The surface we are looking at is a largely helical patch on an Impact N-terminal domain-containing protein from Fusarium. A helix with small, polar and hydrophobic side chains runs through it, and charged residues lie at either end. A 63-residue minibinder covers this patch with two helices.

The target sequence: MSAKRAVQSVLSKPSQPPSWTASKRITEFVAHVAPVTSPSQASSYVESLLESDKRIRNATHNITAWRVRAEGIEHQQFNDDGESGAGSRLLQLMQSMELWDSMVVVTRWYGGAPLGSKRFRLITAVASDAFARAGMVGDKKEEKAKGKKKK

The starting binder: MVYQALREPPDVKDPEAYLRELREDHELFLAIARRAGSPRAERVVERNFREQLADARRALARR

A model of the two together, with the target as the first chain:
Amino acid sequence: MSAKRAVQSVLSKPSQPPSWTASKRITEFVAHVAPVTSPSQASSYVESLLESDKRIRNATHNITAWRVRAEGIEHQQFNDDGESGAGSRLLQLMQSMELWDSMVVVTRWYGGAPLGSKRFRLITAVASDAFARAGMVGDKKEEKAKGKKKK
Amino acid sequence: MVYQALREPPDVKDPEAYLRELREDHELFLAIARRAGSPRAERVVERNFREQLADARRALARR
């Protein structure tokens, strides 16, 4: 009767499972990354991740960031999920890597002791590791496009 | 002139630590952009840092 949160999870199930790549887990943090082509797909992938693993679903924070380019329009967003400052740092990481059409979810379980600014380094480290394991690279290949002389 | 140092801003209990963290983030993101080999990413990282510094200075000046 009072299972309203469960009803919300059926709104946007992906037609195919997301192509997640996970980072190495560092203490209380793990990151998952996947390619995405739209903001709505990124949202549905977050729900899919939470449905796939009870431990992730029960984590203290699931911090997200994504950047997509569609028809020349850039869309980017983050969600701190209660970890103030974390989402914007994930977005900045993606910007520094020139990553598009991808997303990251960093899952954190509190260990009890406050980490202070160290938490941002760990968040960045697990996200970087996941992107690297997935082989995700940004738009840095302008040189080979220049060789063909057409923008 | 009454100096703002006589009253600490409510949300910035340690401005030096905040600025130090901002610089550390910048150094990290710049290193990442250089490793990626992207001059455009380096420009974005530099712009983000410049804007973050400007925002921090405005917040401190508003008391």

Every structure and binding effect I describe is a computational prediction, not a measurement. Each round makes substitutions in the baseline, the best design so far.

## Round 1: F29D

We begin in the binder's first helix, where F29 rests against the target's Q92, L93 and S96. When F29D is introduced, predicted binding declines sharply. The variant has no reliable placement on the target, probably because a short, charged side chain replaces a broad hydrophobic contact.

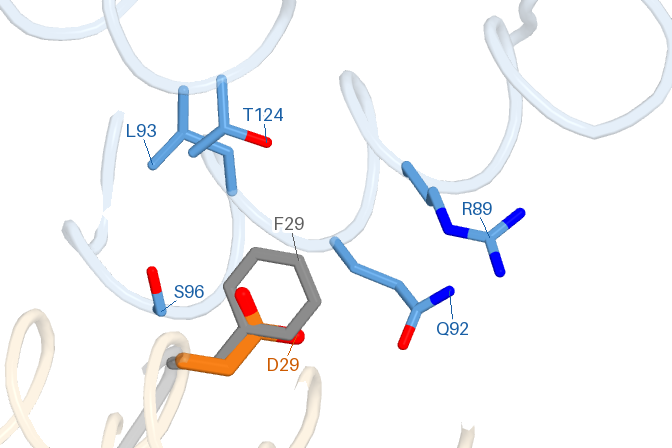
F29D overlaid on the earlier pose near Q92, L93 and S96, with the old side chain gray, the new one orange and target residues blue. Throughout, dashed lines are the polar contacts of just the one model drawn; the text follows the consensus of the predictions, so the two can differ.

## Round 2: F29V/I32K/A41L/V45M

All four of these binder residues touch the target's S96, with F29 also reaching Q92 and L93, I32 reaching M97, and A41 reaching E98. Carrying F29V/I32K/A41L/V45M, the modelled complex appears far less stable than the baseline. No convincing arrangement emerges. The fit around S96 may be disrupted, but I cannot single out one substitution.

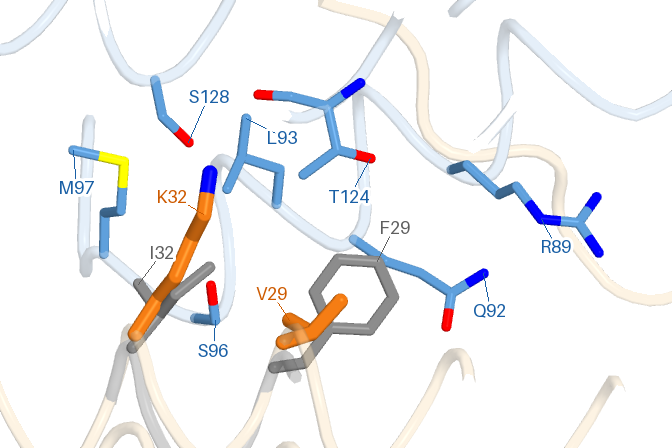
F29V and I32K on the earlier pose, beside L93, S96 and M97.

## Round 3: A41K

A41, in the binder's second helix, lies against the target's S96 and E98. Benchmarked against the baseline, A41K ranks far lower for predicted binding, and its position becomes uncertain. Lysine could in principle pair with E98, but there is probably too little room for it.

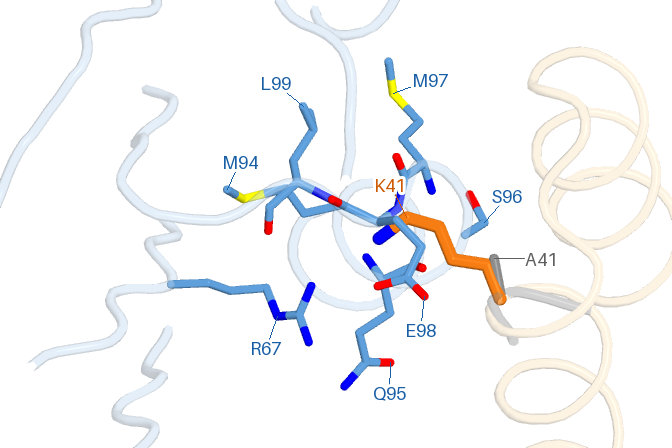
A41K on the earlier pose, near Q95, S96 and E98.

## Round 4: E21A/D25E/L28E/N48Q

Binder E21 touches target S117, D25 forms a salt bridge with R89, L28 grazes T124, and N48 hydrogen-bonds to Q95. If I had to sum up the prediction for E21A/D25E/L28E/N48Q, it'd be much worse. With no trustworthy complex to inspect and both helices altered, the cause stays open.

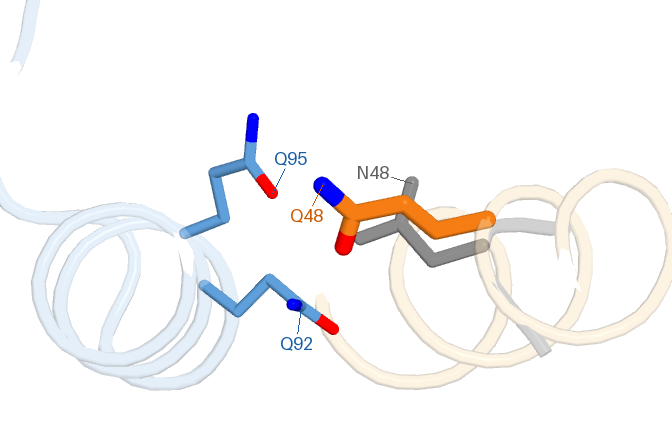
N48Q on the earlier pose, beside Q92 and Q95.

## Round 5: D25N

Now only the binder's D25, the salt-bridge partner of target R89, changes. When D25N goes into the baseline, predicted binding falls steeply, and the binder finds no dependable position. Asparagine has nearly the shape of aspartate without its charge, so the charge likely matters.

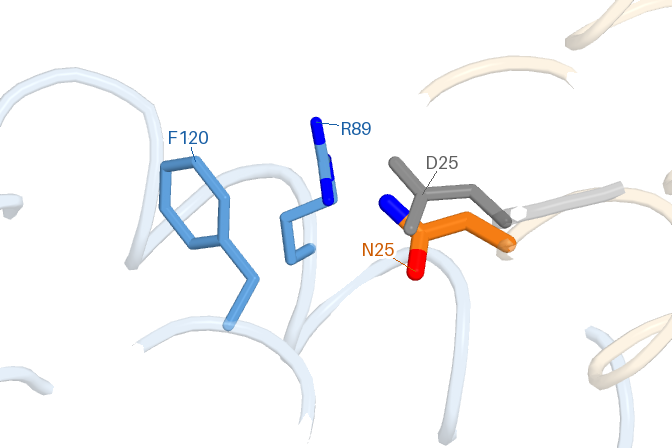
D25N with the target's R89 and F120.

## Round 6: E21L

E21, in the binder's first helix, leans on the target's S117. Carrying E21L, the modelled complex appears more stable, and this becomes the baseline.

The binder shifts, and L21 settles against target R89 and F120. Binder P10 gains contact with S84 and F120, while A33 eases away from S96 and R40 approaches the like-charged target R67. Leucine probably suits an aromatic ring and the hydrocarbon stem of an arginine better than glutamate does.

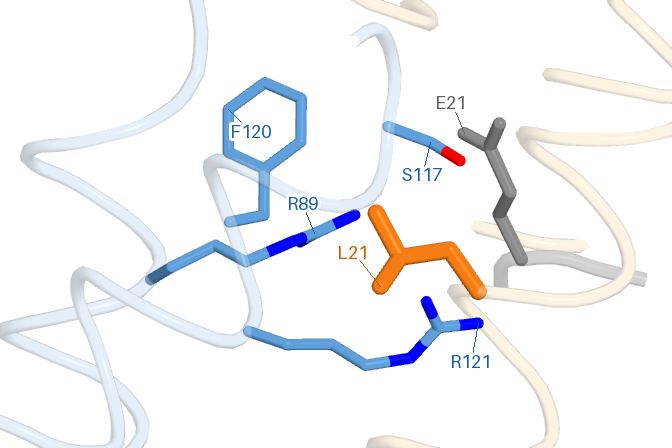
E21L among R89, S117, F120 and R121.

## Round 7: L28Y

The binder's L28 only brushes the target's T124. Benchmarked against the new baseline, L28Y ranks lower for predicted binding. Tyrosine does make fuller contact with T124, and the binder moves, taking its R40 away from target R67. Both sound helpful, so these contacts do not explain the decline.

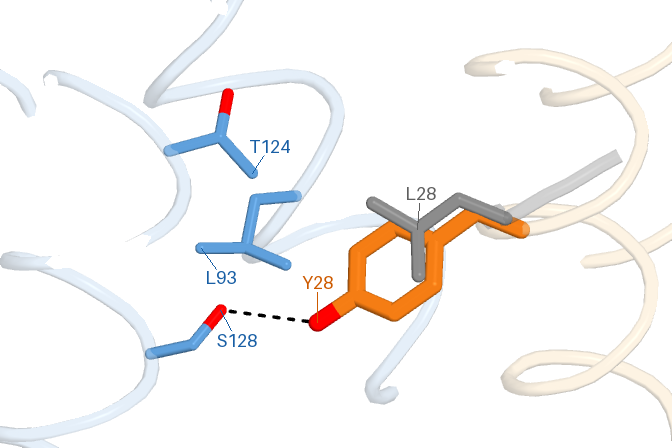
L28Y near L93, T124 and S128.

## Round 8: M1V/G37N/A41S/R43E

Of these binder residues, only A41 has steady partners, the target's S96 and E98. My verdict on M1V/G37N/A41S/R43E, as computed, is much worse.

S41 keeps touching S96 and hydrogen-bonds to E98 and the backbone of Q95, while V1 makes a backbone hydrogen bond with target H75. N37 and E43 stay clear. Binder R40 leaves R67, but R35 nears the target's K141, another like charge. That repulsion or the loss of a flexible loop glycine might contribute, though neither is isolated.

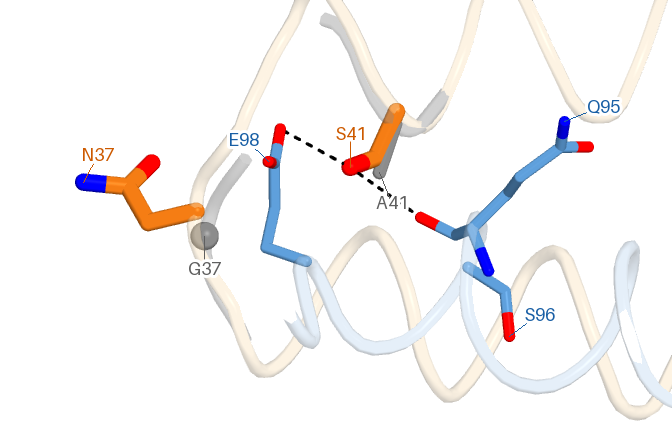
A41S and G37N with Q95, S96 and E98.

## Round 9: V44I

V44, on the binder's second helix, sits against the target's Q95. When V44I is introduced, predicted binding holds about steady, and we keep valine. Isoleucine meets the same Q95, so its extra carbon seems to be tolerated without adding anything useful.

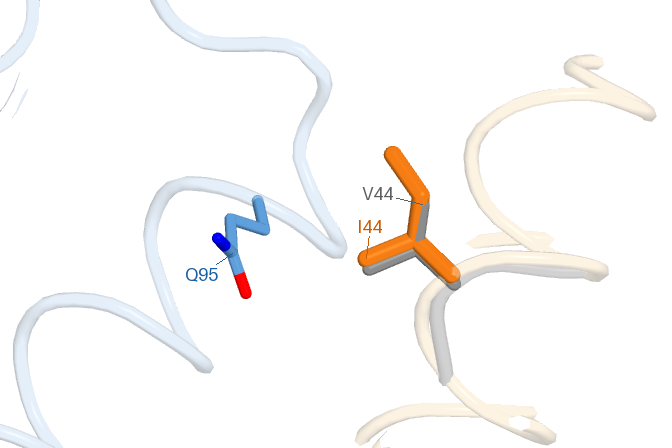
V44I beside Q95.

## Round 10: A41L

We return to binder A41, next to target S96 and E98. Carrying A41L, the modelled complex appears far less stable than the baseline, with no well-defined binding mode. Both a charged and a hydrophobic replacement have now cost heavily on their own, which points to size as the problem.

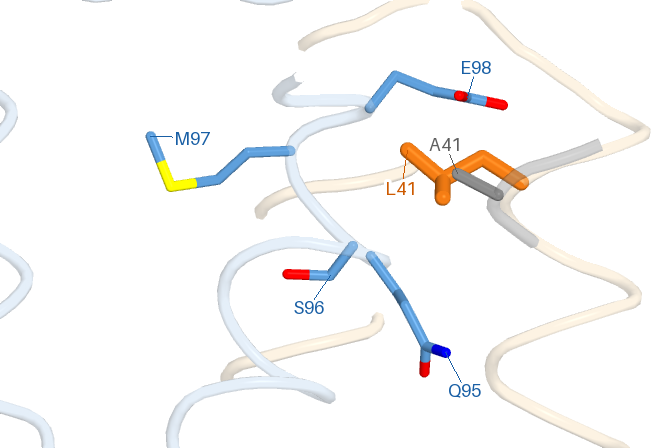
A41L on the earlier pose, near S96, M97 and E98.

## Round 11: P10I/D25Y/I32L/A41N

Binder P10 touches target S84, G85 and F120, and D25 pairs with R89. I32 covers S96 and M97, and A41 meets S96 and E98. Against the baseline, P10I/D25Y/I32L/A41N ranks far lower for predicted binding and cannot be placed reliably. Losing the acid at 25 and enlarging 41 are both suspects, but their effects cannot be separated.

::::::::

### Task objective
Pictures are to be left out; the listing above is otherwise to be copied exactly.

### Result for this exercise
The surface we are looking at is a largely helical patch on an Impact N-terminal domain-containing protein from Fusarium. A helix with small, polar and hydrophobic side chains runs through it, and charged residues lie at either end. A 63-residue minibinder covers this patch with two helices.

The target sequence: MSAKRAVQSVLSKPSQPPSWTASKRITEFVAHVAPVTSPSQASSYVESLLESDKRIRNATHNITAWRVRAEGIEHQQFNDDGESGAGSRLLQLMQSMELWDSMVVVTRWYGGAPLGSKRFRLITAVASDAFARAGMVGDKKEEKAKGKKKK

The starting binder: MVYQALREPPDVKDPEAYLRELREDHELFLAIARRAGSPRAERVVERNFREQLADARRALARR

A model of the two together, with the target as the first chain:
Amino acid sequence: MSAKRAVQSVLSKPSQPPSWTASKRITEFVAHVAPVTSPSQASSYVESLLESDKRIRNATHNITAWRVRAEGIEHQQFNDDGESGAGSRLLQLMQSMELWDSMVVVTRWYGGAPLGSKRFRLITAVASDAFARAGMVGDKKEEKAKGKKKK
Amino acid sequence: MVYQALREPPDVKDPEAYLRELREDHELFLAIARRAGSPRAERVVERNFREQLADARRALARR
């Protein structure tokens, strides 16, 4: 009767499972990354991740960031999920890597002791590791496009 | 002139630590952009840092 949160999870199930790549887990943090082509797909992938693993679903924070380019329009967003400052740092990481059409979810379980600014380094480290394991690279290949002389 | 140092801003209990963290983030993101080999990413990282510094200075000046 009072299972309203469960009803919300059926709104946007992906037609195919997301192509997640996970980072190495560092203490209380793990990151998952996947390619995405739209903001709505990124949202549905977050729900899919939470449905796939009870431990992730029960984590203290699931911090997200994504950047997509569609028809020349850039869309980017983050969600701190209660970890103030974390989402914007994930977005900045993606910007520094020139990553598009991808997303990251960093899952954190509190260990009890406050980490202070160290938490941002760990968040960045697990996200970087996941992107690297997935082989995700940004738009840095302008040189080979220049060789063909057409923008 | 009454100096703002006589009253600490409510949300910035340690401005030096905040600025130090901002610089550390910048150094990290710049290193990442250089490793990626992207001059455009380096420009974005530099712009983000410049804007973050400007925002921090405005917040401190508003008391």

Every structure and binding effect I describe is a computational prediction, not a measurement. Each round makes substitutions in the baseline, the best design so far.

## Round 1: F29D

We begin in the binder's first helix, where F29 rests against the target's Q92, L93 and S96. When F29D is introduced, predicted binding declines sharply. The variant has no reliable placement on the target, probably because a short, charged side chain replaces a broad hydrophobic contact.

F29D overlaid on the earlier pose near Q92, L93 and S96, with the old side chain gray, the new one orange and target residues blue. Throughout, dashed lines are the polar contacts of just the one model drawn; the text follows the consensus of the predictions, so the two can differ.

## Round 2: F29V/I32K/A41L/V45M

All four of these binder residues touch the target's S96, with F29 also reaching Q92 and L93, I32 reaching M97, and A41 reaching E98. Carrying F29V/I32K/A41L/V45M, the modelled complex appears far less stable than the baseline. No convincing arrangement emerges. The fit around S96 may be disrupted, but I cannot single out one substitution.

F29V and I32K on the earlier pose, beside L93, S96 and M97.

## Round 3: A41K

A41, in the binder's second helix, lies against the target's S96 and E98. Benchmarked against the baseline, A41K ranks far lower for predicted binding, and its position becomes uncertain. Lysine could in principle pair with E98, but there is probably too little room for it.

A41K on the earlier pose, near Q95, S96 and E98.

## Round 4: E21A/D25E/L28E/N48Q

Binder E21 touches target S117, D25 forms a salt bridge with R89, L28 grazes T124, and N48 hydrogen-bonds to Q95. If I had to sum up the prediction for E21A/D25E/L28E/N48Q, it'd be much worse. With no trustworthy complex to inspect and both helices altered, the cause stays open.

N48Q on the earlier pose, beside Q92 and Q95.

## Round 5: D25N

Now only the binder's D25, the salt-bridge partner of target R89, changes. When D25N goes into the baseline, predicted binding falls steeply, and the binder finds no dependable position. Asparagine has nearly the shape of aspartate without its charge, so the charge likely matters.

D25N with the target's R89 and F120.

## Round 6: E21L

E21, in the binder's first helix, leans on the target's S117. Carrying E21L, the modelled complex appears more stable, and this becomes the baseline.

The binder shifts, and L21 settles against target R89 and F120. Binder P10 gains contact with S84 and F120, while A33 eases away from S96 and R40 approaches the like-charged target R67. Leucine probably suits an aromatic ring and the hydrocarbon stem of an arginine better than glutamate does.

E21L among R89, S117, F120 and R121.

## Round 7: L28Y

The binder's L28 only brushes the target's T124. Benchmarked against the new baseline, L28Y ranks lower for predicted binding. Tyrosine does make fuller contact with T124, and the binder moves, taking its R40 away from target R67. Both sound helpful, so these contacts do not explain the decline.

L28Y near L93, T124 and S128.

## Round 8: M1V/G37N/A41S/R43E

Of these binder residues, only A41 has steady partners, the target's S96 and E98. My verdict on M1V/G37N/A41S/R43E, as computed, is much worse.

S41 keeps touching S96 and hydrogen-bonds to E98 and the backbone of Q95, while V1 makes a backbone hydrogen bond with target H75. N37 and E43 stay clear. Binder R40 leaves R67, but R35 nears the target's K141, another like charge. That repulsion or the loss of a flexible loop glycine might contribute, though neither is isolated.

A41S and G37N with Q95, S96 and E98.

## Round 9: V44I

V44, on the binder's second helix, sits against the target's Q95. When V44I is introduced, predicted binding holds about steady, and we keep valine. Isoleucine meets the same Q95, so its extra carbon seems to be tolerated without adding anything useful.

V44I beside Q95.

## Round 10: A41L

We return to binder A41, next to target S96 and E98. Carrying A41L, the modelled complex appears far less stable than the baseline, with no well-defined binding mode. Both a charged and a hydrophobic replacement have now cost heavily on their own, which points to size as the problem.

A41L on the earlier pose, near S96, M97 and E98.

## Round 11: P10I/D25Y/I32L/A41N

Binder P10 touches target S84, G85 and F120, and D25 pairs with R89. I32 covers S96 and M97, and A41 meets S96 and E98. Against the baseline, P10I/D25Y/I32L/A41N ranks far lower for predicted binding and cannot be placed reliably. Losing the acid at 25 and enlarging 41 are both suspects, but their effects cannot be separated.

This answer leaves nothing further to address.